What to do
Using the records below, filter for lines that contain the string "largely" and copy them out.

Stored data entries
-=-=-

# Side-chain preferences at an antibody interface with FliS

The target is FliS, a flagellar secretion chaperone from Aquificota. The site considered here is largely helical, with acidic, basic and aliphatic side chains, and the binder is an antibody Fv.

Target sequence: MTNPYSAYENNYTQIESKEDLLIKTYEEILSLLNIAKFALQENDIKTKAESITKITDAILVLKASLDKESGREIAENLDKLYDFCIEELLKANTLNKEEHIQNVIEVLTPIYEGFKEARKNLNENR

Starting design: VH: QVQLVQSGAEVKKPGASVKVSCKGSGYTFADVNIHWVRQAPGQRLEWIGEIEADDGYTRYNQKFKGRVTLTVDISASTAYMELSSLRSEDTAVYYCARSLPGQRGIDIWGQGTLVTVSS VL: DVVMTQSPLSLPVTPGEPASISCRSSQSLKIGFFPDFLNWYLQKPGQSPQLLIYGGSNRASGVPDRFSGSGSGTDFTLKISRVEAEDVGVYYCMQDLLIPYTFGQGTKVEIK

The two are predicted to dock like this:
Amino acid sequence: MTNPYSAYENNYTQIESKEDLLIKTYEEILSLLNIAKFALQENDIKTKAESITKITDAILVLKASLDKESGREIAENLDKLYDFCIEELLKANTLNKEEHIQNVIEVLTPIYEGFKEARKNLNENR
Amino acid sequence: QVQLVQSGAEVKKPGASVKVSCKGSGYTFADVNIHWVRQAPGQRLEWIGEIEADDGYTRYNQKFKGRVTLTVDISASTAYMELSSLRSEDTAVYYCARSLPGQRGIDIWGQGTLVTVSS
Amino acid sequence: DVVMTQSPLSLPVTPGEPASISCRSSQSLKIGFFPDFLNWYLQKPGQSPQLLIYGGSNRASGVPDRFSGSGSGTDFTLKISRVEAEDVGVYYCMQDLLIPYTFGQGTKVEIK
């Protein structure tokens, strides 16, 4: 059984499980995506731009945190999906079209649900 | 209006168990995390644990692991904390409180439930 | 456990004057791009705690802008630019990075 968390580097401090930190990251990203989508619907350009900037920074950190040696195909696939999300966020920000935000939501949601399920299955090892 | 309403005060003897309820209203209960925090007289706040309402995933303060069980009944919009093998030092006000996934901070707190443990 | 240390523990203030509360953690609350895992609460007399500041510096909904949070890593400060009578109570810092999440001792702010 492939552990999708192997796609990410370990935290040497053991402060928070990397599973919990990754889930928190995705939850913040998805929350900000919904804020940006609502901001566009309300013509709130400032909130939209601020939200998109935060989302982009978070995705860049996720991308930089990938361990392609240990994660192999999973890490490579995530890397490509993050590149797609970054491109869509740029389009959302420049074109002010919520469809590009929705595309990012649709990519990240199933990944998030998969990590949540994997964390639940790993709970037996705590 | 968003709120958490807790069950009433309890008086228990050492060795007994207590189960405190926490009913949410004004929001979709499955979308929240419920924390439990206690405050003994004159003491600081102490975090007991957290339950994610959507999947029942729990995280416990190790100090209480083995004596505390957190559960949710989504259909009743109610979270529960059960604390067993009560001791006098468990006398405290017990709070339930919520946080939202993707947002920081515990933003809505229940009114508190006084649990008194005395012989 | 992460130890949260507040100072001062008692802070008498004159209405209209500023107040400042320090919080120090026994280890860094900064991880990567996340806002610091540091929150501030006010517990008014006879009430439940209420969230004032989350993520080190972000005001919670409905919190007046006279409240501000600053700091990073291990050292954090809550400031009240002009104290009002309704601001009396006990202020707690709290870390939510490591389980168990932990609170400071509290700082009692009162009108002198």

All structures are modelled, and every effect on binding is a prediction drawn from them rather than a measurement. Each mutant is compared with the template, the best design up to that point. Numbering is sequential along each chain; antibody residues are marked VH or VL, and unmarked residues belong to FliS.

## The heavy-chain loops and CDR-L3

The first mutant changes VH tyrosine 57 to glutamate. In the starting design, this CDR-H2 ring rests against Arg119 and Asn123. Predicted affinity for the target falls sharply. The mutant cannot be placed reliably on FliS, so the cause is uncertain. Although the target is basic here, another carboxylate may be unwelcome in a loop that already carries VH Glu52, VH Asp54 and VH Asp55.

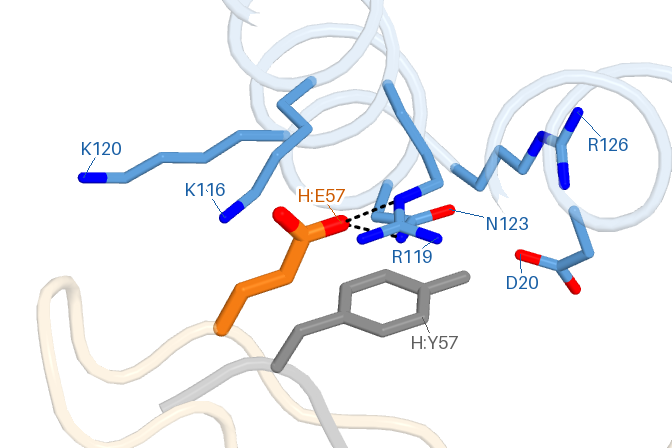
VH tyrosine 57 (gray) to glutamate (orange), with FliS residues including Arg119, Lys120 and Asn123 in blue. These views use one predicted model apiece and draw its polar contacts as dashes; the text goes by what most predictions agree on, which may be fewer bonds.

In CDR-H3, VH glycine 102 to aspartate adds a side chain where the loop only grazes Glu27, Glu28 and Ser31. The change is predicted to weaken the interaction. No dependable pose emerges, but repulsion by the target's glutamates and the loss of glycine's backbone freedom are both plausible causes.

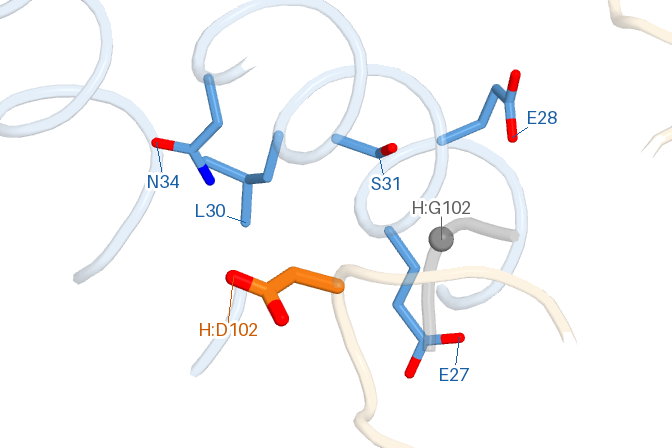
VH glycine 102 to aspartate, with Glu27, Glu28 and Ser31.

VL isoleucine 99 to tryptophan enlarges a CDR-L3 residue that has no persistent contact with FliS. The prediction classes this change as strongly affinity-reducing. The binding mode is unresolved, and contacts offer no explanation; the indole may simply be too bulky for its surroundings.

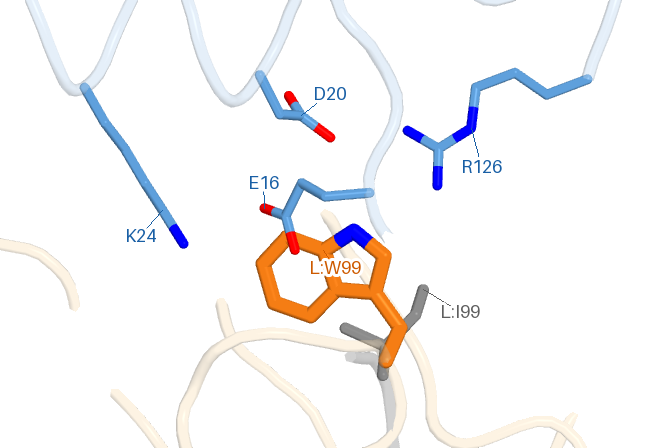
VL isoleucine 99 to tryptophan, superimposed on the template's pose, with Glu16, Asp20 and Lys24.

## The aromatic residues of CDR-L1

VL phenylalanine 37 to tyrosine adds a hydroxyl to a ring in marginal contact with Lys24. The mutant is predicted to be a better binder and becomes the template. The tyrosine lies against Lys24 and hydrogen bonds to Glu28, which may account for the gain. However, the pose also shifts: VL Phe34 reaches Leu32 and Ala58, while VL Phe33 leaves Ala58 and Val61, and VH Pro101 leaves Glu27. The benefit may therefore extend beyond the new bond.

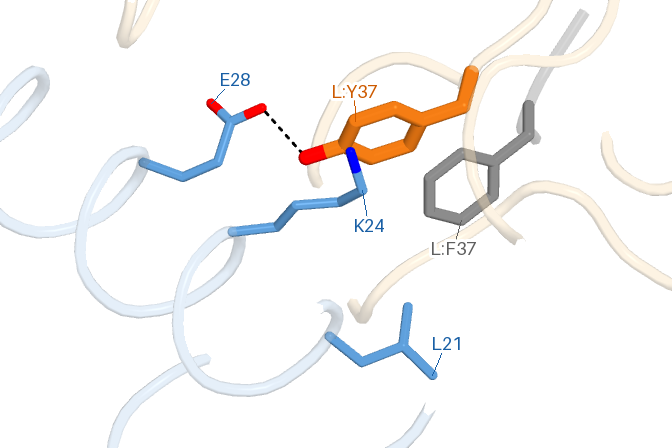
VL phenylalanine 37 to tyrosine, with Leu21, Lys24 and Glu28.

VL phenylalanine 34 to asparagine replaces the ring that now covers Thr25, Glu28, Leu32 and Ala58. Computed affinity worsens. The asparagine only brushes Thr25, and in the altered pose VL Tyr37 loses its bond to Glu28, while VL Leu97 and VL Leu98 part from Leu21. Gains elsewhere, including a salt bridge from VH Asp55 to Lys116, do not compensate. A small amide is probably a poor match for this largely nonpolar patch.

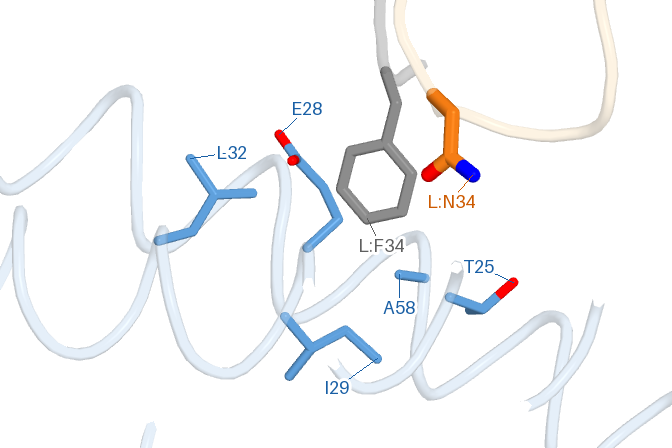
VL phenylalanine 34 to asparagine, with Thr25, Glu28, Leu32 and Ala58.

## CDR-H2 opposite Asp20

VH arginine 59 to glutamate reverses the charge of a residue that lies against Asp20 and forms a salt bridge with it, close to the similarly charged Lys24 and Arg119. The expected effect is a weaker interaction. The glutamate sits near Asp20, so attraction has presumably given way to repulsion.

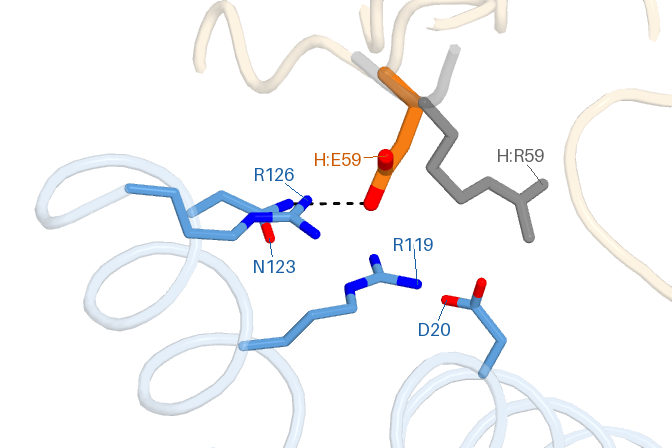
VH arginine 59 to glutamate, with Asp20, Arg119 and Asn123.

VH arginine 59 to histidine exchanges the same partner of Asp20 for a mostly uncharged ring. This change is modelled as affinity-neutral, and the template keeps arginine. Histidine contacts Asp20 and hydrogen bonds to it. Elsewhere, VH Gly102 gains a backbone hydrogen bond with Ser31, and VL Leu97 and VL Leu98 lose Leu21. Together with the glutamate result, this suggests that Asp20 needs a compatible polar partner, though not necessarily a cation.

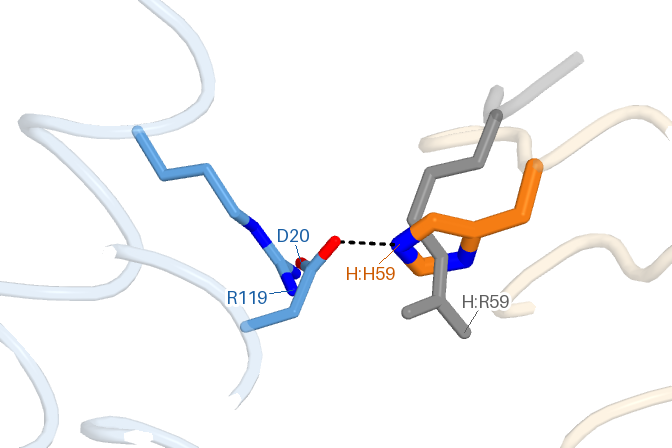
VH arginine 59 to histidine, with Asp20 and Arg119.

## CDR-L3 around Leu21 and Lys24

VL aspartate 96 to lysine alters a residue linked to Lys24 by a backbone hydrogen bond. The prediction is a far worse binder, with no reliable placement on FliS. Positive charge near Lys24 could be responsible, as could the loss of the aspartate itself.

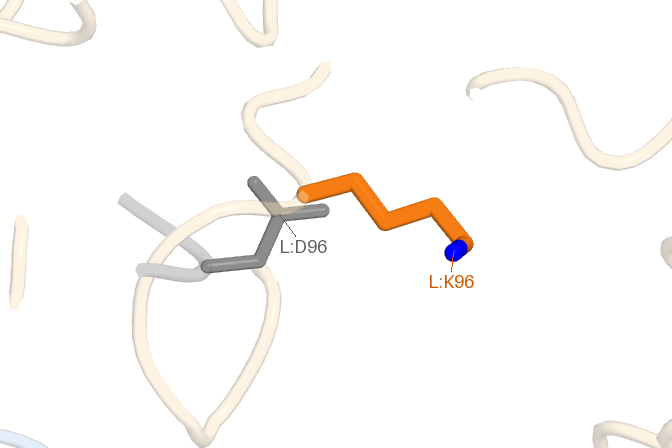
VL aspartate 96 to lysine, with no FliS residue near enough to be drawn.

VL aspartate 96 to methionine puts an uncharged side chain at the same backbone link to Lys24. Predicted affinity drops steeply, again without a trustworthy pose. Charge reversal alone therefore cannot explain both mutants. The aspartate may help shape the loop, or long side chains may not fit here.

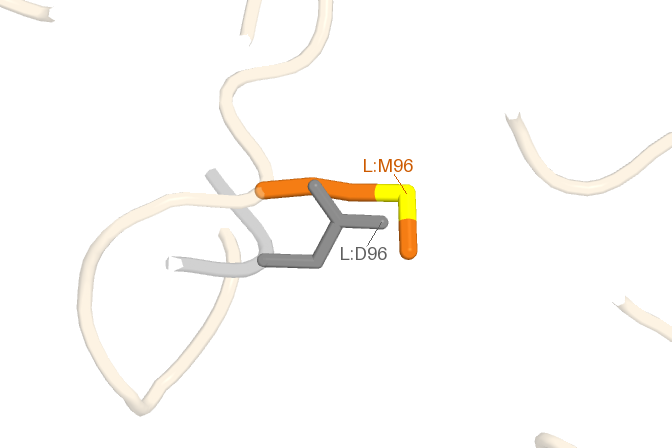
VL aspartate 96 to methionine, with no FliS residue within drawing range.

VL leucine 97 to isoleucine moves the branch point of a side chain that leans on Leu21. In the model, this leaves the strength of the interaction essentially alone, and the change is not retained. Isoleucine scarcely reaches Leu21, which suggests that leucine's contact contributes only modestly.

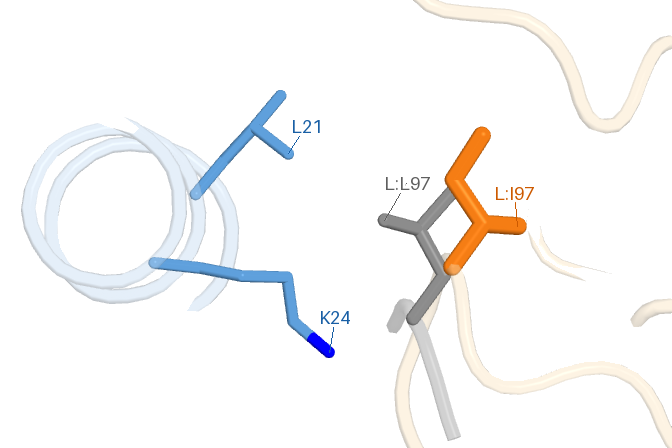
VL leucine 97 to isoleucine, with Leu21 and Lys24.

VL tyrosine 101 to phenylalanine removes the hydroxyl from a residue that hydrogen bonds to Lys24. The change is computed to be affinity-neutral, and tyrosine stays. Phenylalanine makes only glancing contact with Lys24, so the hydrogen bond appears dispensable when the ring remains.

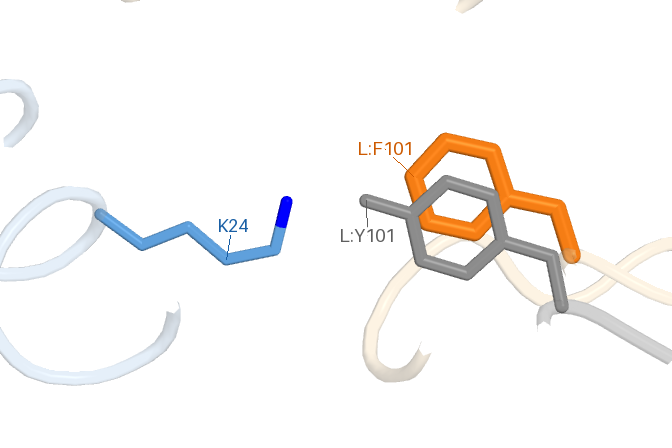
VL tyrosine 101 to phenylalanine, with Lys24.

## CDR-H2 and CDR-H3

-=-=-

Expected output
The target is FliS, a flagellar secretion chaperone from Aquificota. The site considered here is largely helical, with acidic, basic and aliphatic side chains, and the binder is an antibody Fv.
VL phenylalanine 34 to asparagine replaces the ring that now covers Thr25, Glu28, Leu32 and Ala58. Computed affinity worsens. The asparagine only brushes Thr25, and in the altered pose VL Tyr37 loses its bond to Glu28, while VL Leu97 and VL Leu98 part from Leu21. Gains elsewhere, including a salt bridge from VH Asp55 to Lys116, do not compensate. A small amide is probably a poor match for this largely nonpolar patch.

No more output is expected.